Presto54 also solicited my opinion, and I want to know why we are having such an in-depth discussion about EL regarding a small medical website owned by a private company focused only on neurology and neurological disorders. Also, I have not heard this discussed in professional circles as a trusted source of information for research or by clinicians that I have worked with so I agree with Doc James. It needs to grow or just survive in its niche, but not be used for our purposes. I oppose its addition as well. WiiAlbanyGirl (talk) 01:01, 21 September 2011 (UTC)[reply]

Since Presto54 asked for my opinion, it is not clear that the material on this site is a "unique resource beyond what the article would contain." If the provenance/quality of the information is verifiable it might be useful as a source. I am not clear how valuable it is to link directly to what is essentially another encyclopedia entry on the same topic. I think that using an intermediary directory would make more sense. Zodon (talk) 22:16, 23 September 2011 (UTC)[reply]

Presto54 (talk) 22:46, 5 September 2011 (UTC)[reply]

Here are the principal assertions I made in my longer message in the next subsection. The longer version of my query provides supporting statements and links.

  1. The information provided on the MedMerits website is verbatim the same as that offered on a restricted website, which is accredited by the ACCME, the principal national CME accreditation organization in the US.
  2. MedMerits is pioneering a business model that brings restricted medical information written for physicians into the public arena.
  3. MedMerits uniquely offers open access to comprehensive information on hundreds of neurologic disorders on a single website.
  4. In each general area it covers, MedMerits offers information not available in Wikipedia or in two sources of the same genre as MedMerits that are prominently featured in Wikipedia (eMedicine and GeneReviews).



I am posting this request on the suggestion of Doc James. I am a board certified neurologist and an unpaid advisor to MedMerits, without any actual, contingent, or promised ownership stake in the company.

Objective

To determine if there is a consensus whether Wikipedia users would be better served by inclusion of external links to MedMerits where appropriate or whether they would be better served by excluding such links. (Reasons to keep out external links to Medmerits might include the following: it is not a reliable source; it doesn't add substantially to what is already available in Wikipedia; it is redundant and inferior to existing external links; or it is not sufficiently differentiated from other external sources, so that if it were included, too many other sources would have to be included as well, thereby diminishing users' ability to spot the most authoritative sources.)

Introduction

MedMerits was founded in 2010, initially as a closed site available only to qualified physicians. It currently has about 2,500 physician users in Canada and the US. MedMerits launched freely accessible public pages providing the public with free access to about 500 articles on a large variety of neurologic disorders. MedMerits licenses its content from MedLink, which is an ACCME accredited provider of CME. MedLink offers CME credits to its subscribers for accessing its website for educational research.

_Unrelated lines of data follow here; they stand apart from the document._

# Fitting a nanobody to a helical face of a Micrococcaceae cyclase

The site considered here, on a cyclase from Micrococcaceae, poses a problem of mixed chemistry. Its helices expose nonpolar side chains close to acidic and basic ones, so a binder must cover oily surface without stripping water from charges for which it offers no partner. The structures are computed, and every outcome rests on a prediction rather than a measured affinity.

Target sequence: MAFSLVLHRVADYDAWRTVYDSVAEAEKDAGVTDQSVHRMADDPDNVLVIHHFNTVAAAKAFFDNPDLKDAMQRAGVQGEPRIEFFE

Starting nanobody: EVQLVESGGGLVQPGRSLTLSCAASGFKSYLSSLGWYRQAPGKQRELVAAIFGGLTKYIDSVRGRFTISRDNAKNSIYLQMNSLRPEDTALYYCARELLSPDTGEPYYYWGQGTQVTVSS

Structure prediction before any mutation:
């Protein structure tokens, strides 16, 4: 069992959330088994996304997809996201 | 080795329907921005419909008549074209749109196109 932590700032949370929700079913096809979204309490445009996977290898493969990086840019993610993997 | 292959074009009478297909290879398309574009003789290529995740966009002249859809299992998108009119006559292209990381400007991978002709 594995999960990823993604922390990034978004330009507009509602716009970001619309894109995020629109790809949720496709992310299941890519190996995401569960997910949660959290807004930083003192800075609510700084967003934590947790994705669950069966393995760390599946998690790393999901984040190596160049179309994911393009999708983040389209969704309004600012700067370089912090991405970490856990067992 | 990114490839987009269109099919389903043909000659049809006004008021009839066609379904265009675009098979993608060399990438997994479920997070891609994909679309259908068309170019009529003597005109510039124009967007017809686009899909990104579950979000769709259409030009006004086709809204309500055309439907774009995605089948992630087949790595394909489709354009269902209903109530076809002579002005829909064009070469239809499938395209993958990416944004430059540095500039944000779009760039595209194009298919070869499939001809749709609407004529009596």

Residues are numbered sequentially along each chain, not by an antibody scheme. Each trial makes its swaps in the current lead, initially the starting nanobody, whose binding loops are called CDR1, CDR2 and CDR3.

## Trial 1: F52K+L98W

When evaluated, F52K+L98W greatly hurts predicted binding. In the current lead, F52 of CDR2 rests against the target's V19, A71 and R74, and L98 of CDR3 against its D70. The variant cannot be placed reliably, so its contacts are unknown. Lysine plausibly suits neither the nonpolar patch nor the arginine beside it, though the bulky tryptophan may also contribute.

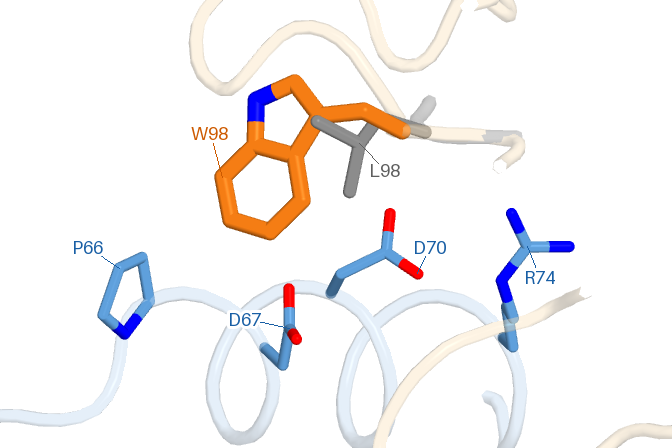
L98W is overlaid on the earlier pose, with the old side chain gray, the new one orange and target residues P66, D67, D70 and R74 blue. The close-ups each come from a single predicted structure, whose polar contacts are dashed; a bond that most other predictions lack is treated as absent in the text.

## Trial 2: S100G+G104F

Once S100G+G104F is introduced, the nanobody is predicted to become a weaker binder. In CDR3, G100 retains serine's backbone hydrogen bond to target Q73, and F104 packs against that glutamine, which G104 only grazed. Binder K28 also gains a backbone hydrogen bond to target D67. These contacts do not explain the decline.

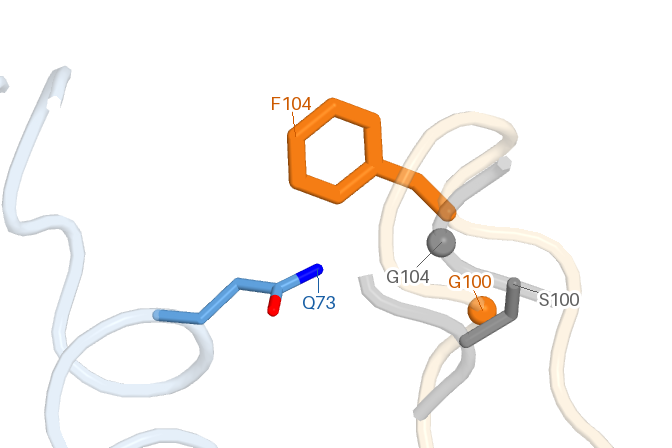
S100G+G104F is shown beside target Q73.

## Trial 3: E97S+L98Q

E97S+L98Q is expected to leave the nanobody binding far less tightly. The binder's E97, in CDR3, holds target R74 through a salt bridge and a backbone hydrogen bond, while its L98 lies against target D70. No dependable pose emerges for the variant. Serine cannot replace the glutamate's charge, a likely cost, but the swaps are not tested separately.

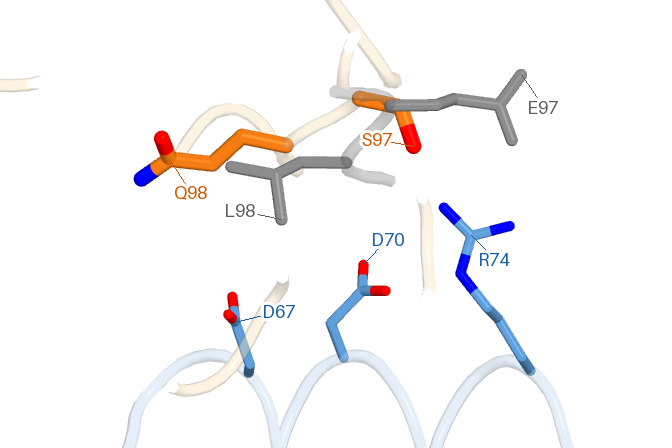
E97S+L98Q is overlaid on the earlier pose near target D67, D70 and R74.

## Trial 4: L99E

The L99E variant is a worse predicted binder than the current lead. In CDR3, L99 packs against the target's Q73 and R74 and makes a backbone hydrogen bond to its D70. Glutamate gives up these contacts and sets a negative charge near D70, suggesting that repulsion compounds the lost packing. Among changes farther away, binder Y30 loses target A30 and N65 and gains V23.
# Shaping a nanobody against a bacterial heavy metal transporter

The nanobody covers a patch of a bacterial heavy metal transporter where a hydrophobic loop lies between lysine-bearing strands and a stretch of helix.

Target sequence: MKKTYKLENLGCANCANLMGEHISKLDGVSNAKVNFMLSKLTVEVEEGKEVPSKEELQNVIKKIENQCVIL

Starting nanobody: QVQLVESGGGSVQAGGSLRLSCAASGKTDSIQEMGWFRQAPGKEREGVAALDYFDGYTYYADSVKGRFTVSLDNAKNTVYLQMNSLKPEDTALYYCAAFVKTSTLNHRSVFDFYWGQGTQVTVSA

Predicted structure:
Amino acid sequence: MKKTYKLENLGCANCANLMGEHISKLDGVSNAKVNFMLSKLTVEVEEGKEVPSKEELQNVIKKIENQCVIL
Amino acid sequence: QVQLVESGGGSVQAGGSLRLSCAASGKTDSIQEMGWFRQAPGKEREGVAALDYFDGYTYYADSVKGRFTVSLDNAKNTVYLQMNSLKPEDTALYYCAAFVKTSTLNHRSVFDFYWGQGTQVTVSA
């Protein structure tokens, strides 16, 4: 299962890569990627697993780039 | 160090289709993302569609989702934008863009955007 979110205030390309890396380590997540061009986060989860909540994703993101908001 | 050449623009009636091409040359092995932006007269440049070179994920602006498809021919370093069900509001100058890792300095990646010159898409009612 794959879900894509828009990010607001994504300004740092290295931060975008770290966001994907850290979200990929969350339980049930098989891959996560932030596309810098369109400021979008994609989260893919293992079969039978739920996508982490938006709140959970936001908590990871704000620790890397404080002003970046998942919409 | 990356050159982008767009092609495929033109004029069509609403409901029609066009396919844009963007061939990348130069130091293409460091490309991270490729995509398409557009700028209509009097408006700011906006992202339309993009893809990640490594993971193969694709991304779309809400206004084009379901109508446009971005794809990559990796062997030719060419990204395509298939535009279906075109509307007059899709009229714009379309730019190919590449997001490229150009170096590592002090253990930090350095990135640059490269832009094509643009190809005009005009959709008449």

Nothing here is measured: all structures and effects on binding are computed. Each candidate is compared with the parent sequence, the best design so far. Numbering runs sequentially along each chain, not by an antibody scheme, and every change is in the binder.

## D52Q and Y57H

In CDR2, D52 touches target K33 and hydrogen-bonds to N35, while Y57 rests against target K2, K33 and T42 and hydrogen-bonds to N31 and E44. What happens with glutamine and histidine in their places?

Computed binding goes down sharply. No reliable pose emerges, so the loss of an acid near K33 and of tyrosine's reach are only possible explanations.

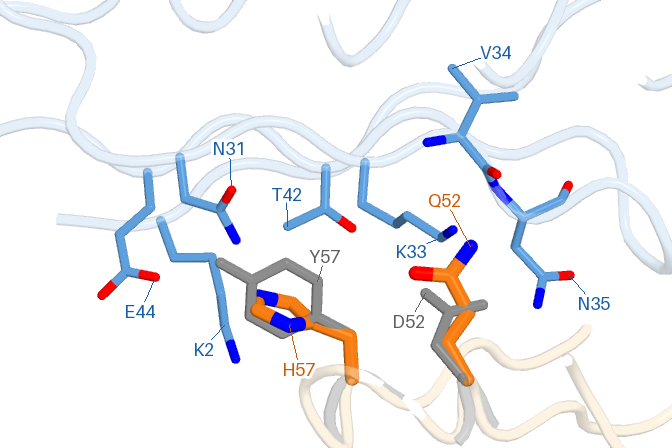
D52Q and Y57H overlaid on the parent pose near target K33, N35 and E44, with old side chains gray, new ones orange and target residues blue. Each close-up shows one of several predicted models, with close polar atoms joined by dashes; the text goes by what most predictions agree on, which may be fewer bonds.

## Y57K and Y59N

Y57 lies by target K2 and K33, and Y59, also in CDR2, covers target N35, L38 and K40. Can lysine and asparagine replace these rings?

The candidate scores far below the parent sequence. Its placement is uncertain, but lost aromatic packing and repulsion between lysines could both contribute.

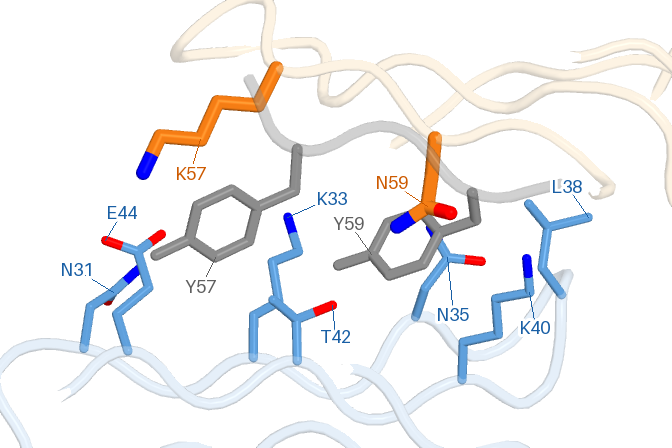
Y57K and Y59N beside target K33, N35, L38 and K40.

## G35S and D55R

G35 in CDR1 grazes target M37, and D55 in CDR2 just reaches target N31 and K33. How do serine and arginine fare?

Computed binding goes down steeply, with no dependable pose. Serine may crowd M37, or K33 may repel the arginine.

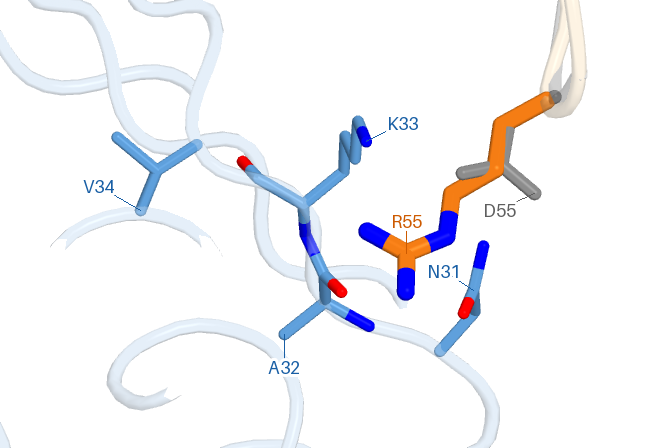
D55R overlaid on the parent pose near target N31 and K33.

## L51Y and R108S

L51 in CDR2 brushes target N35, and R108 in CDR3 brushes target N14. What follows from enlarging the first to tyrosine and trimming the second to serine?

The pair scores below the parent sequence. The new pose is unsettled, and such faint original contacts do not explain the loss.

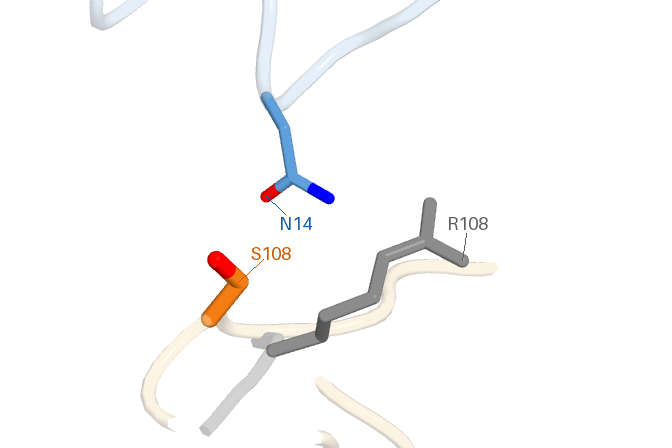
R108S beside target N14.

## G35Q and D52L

Having access to authoritative information developed pricipally for neurologists, MedMerits offers comprehensive information on neurologic disorders in hundreds of clinical articles, in a depth that is not matched elsewhere on a freely accessible website, including Wikipedia and two websites that are prominently featured in Wikipedia, eMedicine and GeneReviews, two resources of the same genre as MedMerits.

Judge for yourself

I invite you to judge for yourself. Take Multiple sclerosis, for example, as it is one of the strongest neurologic entries in Wikipedia and its sister article, Multiple sclerosis signs and symptoms, and compare them to Multiple sclerosis in MedMerits. The Wikipedia articles merely cover the highlights of MS symptoms, whereas the clinical manifestations alone of the MedMerits article has a word count of nearly 7,000; in addition, MedMerits offers a full-length article on fatigue in MS, another full-length article on the neurobehavioral aspects of MS, and yet another full-length article on the management of MS symptoms. The Wikipedia article has no differential diagnosis section, whereas the MedMerits article has an extensive and annotated list. The Wikipedia article barely mentions MS and pregnancy, whereas the MedMerits article has an entire page on this subject. The Wikipedia article does not mention considerations for MS patients who have to undergo general anesthesia or electrode implantation to control abnormal movements, whereas the MedMerits article offers a paragraph.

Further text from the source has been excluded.